Теперь это, трубный вид духового инструмента, мы находим также используемым в качестве вспомогательного «духовного» подспорья барабану. М. Гюк в своем «Путешествии в Тибет» рассказывает нам, что у лам Тибета есть обычай собираться на крышах Лхасы в установленное время и дуть в огромные трубы, производя самый ужасный полуночный шум, какой только можно себе представить. Причина этого заключалась в том, что в прежние времена город терроризировали демоны, которые поднимались из глубокого оврага и прокрадывались во все дома, творя зло повсюду. После того как священники изгоняли их, дуя в эти трубы, город больше не беспокоили. В Африке та же демонстрация игры на трубах происходит во время солнечного затмения; и, если довести теорию до тонкой нити, любой, кто жил в маленьком немецком протестантском городке, вспомнит хоралы, которые так часто исполняются перед восходом солнца группой труб, рожков и тромбонов с колокольни какой-нибудь церковной башни. Почти до конца прошлого века тромбоны были тесно связаны с церковной службой; и если мы оглянемся назад на Зороастра, мы обнаружим, что жреческий характер этого вида инструмента указан очень ясно.

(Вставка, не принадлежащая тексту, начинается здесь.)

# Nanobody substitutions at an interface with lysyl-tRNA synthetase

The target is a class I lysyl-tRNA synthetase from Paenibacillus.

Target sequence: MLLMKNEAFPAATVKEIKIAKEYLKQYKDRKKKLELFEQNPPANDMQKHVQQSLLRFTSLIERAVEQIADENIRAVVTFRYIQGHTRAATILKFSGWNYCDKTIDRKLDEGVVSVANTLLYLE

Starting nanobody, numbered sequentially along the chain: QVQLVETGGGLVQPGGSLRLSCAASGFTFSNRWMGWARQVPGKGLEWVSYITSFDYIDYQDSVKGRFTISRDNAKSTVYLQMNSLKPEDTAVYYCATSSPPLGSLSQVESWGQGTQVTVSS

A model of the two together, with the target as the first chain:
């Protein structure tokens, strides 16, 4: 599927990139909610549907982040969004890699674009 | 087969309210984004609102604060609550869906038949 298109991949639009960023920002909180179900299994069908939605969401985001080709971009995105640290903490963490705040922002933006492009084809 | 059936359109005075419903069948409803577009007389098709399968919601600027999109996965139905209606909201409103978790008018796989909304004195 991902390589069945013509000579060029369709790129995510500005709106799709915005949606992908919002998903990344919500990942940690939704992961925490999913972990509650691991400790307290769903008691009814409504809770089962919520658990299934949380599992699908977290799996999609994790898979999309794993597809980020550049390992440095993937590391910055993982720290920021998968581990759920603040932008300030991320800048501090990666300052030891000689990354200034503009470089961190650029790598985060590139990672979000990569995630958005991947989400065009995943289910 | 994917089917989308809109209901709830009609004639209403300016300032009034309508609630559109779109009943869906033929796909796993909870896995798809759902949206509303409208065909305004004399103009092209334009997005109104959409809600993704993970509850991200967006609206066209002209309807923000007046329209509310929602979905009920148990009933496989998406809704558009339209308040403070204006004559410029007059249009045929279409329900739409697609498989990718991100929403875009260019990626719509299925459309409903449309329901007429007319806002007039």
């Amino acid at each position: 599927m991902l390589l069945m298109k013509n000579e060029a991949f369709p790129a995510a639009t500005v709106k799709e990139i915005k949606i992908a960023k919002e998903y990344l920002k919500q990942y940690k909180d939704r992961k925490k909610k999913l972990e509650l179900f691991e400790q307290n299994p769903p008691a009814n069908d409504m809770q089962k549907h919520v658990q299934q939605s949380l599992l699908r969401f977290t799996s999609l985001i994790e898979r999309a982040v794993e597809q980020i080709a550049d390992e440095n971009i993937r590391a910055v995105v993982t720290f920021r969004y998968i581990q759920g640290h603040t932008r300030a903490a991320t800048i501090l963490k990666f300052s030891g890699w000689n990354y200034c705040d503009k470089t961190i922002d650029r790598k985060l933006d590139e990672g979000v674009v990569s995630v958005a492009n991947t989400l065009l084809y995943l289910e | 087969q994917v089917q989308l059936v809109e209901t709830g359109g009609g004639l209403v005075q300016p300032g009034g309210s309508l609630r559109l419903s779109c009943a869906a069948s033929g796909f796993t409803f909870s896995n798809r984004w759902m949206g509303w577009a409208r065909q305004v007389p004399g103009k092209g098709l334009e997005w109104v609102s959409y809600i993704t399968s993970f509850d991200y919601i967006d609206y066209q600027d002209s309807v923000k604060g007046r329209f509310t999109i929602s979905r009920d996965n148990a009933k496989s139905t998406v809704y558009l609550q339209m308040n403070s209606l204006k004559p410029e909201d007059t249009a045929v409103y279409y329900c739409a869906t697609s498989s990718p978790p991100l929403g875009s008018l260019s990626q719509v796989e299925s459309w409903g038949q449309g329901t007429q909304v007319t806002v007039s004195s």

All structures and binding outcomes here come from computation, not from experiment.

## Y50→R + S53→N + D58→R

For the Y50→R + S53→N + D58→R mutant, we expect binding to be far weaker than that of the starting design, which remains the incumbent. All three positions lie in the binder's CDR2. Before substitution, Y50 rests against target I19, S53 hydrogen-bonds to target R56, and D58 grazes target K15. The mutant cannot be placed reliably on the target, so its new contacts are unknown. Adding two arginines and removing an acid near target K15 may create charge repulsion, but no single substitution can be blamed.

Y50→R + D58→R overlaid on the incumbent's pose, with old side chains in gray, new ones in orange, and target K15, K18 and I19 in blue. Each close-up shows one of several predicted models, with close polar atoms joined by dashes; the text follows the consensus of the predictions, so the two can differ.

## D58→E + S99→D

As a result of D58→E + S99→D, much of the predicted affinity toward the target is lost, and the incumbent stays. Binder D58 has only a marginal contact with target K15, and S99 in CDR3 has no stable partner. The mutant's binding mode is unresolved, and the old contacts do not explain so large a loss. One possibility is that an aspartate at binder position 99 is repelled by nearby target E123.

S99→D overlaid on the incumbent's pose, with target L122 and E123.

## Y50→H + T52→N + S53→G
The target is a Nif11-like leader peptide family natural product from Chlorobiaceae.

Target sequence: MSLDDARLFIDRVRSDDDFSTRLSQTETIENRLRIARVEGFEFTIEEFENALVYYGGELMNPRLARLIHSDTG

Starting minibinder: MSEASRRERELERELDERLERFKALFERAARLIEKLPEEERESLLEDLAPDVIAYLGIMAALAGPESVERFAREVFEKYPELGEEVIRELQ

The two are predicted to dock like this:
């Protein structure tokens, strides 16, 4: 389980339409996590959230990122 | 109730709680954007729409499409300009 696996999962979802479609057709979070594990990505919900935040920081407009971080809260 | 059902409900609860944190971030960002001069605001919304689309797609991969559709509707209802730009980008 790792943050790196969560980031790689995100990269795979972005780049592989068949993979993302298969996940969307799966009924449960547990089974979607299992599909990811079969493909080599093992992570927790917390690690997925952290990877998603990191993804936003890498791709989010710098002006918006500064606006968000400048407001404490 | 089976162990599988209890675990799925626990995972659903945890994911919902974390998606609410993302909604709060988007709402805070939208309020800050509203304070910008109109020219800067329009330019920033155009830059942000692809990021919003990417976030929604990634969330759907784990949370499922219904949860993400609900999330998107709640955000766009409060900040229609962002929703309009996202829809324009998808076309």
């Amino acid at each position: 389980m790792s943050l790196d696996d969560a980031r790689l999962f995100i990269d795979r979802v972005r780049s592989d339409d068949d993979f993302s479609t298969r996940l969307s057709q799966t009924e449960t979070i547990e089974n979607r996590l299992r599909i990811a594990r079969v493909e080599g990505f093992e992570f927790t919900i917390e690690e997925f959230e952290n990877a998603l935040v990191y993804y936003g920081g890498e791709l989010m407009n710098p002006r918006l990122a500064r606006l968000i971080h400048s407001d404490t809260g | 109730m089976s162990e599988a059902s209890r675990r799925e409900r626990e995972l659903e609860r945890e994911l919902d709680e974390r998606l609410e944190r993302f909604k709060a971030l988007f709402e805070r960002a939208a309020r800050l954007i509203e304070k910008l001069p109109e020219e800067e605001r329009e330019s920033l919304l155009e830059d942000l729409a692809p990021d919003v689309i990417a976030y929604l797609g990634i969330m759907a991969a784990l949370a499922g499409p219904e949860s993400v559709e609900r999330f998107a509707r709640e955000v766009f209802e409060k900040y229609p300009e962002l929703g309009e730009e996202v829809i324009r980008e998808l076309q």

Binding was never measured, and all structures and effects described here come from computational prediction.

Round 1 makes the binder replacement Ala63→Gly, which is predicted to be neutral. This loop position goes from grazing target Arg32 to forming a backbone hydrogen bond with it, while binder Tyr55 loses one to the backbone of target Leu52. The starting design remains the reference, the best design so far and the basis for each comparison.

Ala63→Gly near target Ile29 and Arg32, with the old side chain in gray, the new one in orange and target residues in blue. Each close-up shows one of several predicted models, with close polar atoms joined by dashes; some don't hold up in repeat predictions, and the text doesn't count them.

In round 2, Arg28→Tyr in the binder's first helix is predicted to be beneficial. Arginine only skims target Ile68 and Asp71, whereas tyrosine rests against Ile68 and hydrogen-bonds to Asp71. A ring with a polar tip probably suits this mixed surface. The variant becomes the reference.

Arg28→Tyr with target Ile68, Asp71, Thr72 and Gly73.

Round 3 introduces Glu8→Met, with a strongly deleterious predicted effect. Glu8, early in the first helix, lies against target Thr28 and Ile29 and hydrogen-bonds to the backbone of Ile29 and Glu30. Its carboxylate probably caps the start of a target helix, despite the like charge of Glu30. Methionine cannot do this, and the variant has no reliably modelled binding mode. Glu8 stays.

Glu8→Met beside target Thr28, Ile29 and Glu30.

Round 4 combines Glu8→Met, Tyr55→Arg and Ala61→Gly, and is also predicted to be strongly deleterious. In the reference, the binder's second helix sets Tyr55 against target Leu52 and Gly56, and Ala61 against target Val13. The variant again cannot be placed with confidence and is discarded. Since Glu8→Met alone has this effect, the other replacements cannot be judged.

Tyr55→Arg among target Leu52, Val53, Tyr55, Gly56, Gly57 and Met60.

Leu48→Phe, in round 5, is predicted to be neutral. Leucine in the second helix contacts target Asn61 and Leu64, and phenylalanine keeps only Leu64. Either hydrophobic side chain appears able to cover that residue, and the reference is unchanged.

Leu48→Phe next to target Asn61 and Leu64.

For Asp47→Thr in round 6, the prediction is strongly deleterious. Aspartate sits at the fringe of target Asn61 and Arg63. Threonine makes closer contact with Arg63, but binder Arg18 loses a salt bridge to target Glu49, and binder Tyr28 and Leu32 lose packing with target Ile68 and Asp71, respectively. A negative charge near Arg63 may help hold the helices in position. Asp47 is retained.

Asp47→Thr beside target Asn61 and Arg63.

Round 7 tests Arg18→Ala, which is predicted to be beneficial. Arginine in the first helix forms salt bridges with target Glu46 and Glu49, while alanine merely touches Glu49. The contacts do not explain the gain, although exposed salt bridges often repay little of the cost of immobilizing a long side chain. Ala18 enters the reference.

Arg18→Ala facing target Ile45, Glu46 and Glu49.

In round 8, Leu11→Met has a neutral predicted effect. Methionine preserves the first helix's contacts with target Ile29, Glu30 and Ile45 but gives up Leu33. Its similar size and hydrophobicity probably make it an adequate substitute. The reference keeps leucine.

Теперь давайте вернемся к флейтам Пана и их прямым потомкам — флейте, кларнету и гобою. Мы обнаружим, что они не имели никакой связи с религиозными обрядами. Даже в романе девятнадцатого века мы знакомы с типом героя, который играл на флейте — очень сентиментальный джентльмен, всегда влюбленный. Если бы он играл на кларнете, он был бы очень печален и подавлен; а если бы это был гобой (на котором, насколько мне известно, никогда не пытались играть в художественной литературе), он должен был бы быть очень больным человеком.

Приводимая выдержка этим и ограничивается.